When doctors do sit down to write, they have a wealth of experiences and raw material to draw on. Physicians’ professional lives are steeped in drama; health and sickness, life and death, fear and courage, clarity and confusion are part of their daily routine. The fact that the stakes are so high in almost everything they do, in training or practice, leads to daily exhilaration and anxiety, but also to the need for personal analysis and reflection and an ability to roll with the punches, as the essays in this collection demonstrate.

In these pages, Perri Klass, a pediatrician, explains why she insists that her students appreciate the unique opportunity to learn from their patients’ stories as well as their bodies. Elissa Ely humbly accepts that the road to stability for one of her psychiatric patients requires that she, the doctor, follow instead of lead. Sandeep Jauhar discovers that a physician’s words can occasionally do as much damage as good. Sayantani DasGupta vividly portrays the driven mania of an intern. Chris Stookey tells the story of being hit with a mysterious malpractice suit as a resident. Lauren Slater probes the tragic ambivalence she feels about having walked away from her profession. And Robert Coles looks back on his intimate and inspiring relationship with the poet William Carlos Williams.

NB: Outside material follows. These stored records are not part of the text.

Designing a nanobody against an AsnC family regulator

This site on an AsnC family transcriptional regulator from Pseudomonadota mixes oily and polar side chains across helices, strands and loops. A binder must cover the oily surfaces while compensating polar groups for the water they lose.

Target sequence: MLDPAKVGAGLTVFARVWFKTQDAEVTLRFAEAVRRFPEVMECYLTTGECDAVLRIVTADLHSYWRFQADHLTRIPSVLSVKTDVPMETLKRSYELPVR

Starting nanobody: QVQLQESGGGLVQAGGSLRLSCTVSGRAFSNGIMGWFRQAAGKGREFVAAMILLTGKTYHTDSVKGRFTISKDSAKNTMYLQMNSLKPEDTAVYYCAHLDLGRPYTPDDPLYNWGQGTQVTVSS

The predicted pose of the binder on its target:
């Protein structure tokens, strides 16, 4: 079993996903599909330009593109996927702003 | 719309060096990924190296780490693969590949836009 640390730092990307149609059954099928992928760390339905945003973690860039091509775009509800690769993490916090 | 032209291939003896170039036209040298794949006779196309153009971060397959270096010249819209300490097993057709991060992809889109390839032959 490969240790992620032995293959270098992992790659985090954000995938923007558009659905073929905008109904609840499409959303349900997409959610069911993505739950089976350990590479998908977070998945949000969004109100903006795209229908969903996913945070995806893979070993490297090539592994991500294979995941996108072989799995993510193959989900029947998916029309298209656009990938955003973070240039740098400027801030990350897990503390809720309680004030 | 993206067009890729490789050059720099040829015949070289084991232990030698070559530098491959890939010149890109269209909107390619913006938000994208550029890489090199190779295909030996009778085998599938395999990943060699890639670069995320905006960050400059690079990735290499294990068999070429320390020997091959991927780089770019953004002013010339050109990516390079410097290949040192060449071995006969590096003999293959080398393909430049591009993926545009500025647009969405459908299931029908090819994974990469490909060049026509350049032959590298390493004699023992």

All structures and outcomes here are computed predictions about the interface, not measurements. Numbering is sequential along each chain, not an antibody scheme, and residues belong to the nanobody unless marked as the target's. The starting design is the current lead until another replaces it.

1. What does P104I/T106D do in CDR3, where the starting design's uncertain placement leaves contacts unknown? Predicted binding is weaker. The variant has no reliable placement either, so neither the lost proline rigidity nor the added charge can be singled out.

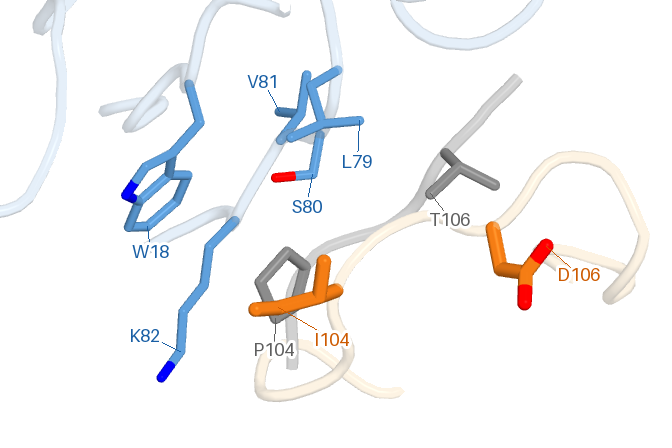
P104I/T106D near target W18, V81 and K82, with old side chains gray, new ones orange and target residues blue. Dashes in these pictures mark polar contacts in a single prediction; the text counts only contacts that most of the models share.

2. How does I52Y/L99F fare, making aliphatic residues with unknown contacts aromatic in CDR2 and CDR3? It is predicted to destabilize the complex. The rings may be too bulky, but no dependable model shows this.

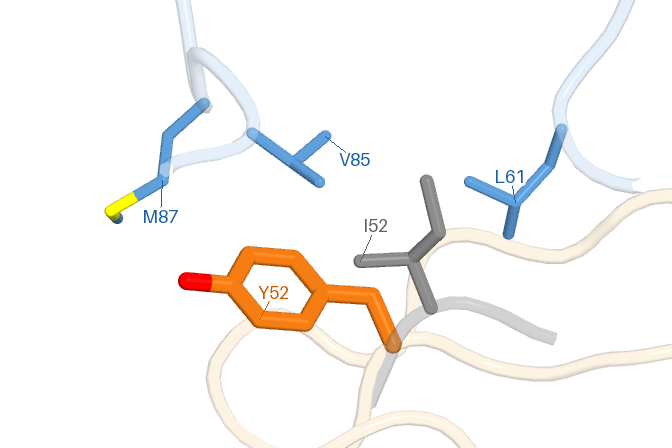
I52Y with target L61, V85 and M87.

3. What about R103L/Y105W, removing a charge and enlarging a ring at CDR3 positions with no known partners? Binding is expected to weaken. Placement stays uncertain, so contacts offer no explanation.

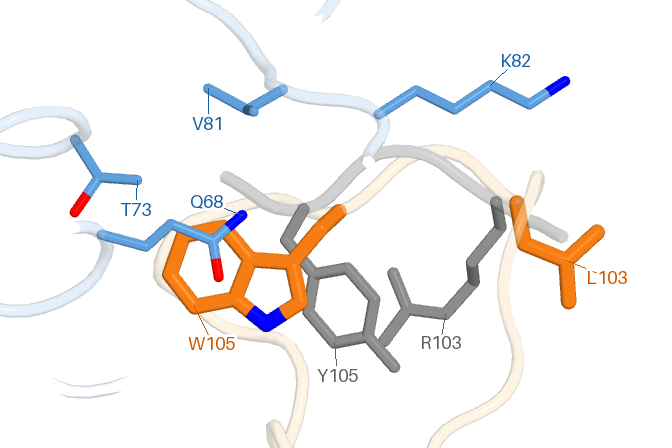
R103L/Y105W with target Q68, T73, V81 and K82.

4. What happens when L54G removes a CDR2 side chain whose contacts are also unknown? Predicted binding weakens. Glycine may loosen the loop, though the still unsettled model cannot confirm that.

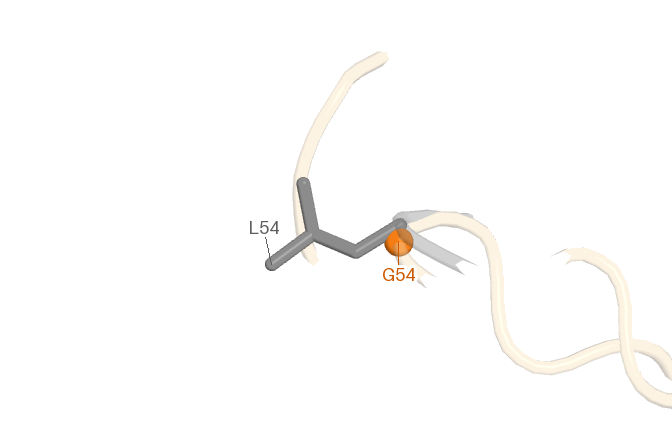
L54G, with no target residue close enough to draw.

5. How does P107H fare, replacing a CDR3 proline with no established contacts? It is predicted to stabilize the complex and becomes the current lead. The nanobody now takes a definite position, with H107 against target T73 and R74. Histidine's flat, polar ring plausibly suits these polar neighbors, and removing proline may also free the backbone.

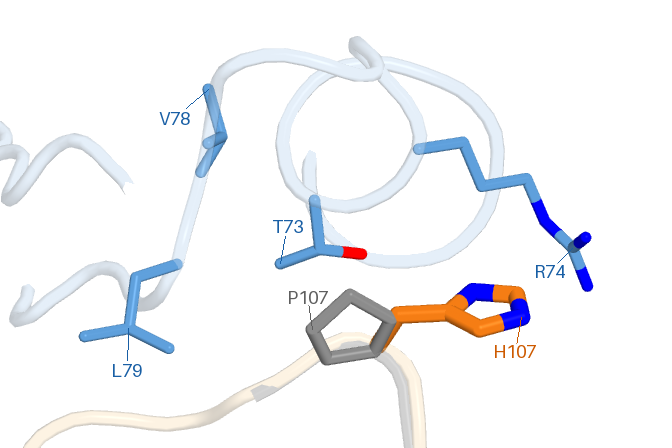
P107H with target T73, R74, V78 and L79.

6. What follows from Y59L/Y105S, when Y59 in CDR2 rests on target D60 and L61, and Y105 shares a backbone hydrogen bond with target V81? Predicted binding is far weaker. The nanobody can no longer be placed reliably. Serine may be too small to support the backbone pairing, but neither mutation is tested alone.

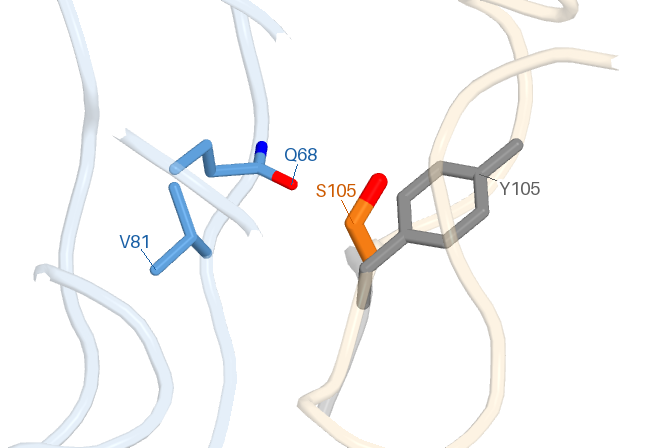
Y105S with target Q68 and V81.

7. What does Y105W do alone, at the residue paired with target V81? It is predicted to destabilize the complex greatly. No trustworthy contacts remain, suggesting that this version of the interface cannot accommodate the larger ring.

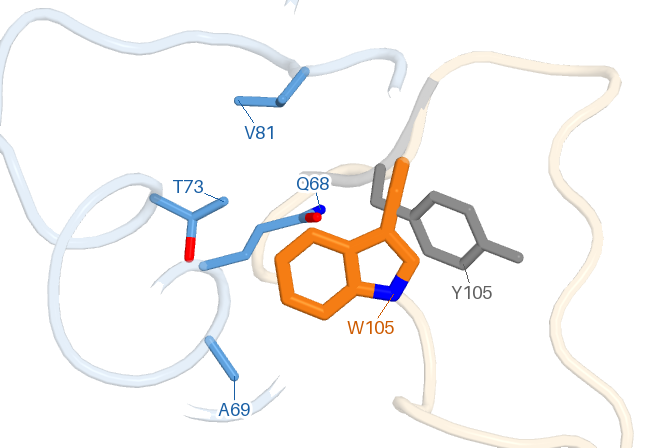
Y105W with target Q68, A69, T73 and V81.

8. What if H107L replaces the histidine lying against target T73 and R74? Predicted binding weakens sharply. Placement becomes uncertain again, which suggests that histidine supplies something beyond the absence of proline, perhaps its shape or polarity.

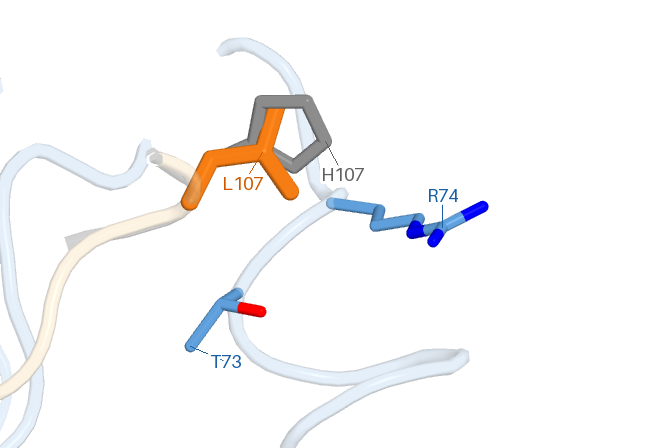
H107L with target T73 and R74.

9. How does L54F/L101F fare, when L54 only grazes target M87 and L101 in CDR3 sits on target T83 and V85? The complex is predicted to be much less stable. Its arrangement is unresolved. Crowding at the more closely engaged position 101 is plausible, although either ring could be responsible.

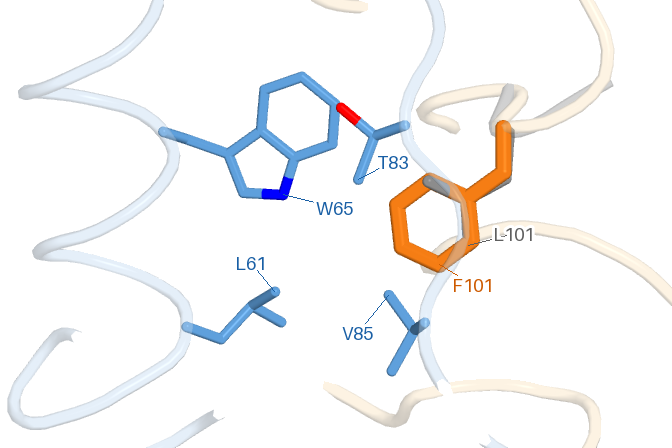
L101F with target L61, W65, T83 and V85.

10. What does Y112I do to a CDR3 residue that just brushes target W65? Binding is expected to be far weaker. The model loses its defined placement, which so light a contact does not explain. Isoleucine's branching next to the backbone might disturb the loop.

In this book about writers who are doctors and doctors who are writers, the two professions come together. After all, doctors are always writing patient and professional scenarios in their heads, rejoicing in their successes and reliving the ways in which they feel they were ineffective—or worse. What doctors do—everything they do—goes far beyond the act or the service itself. Their decisions and actions affect many people they will never know; in this way they are just like writers, whose books and essays, once written, take on a life of their own and affect readers in unknown and unpredictable ways. Perhaps, in the end, this is why so many doctors write: in their writing, not only their words and ideas but the people they write about will always live, if only on paper.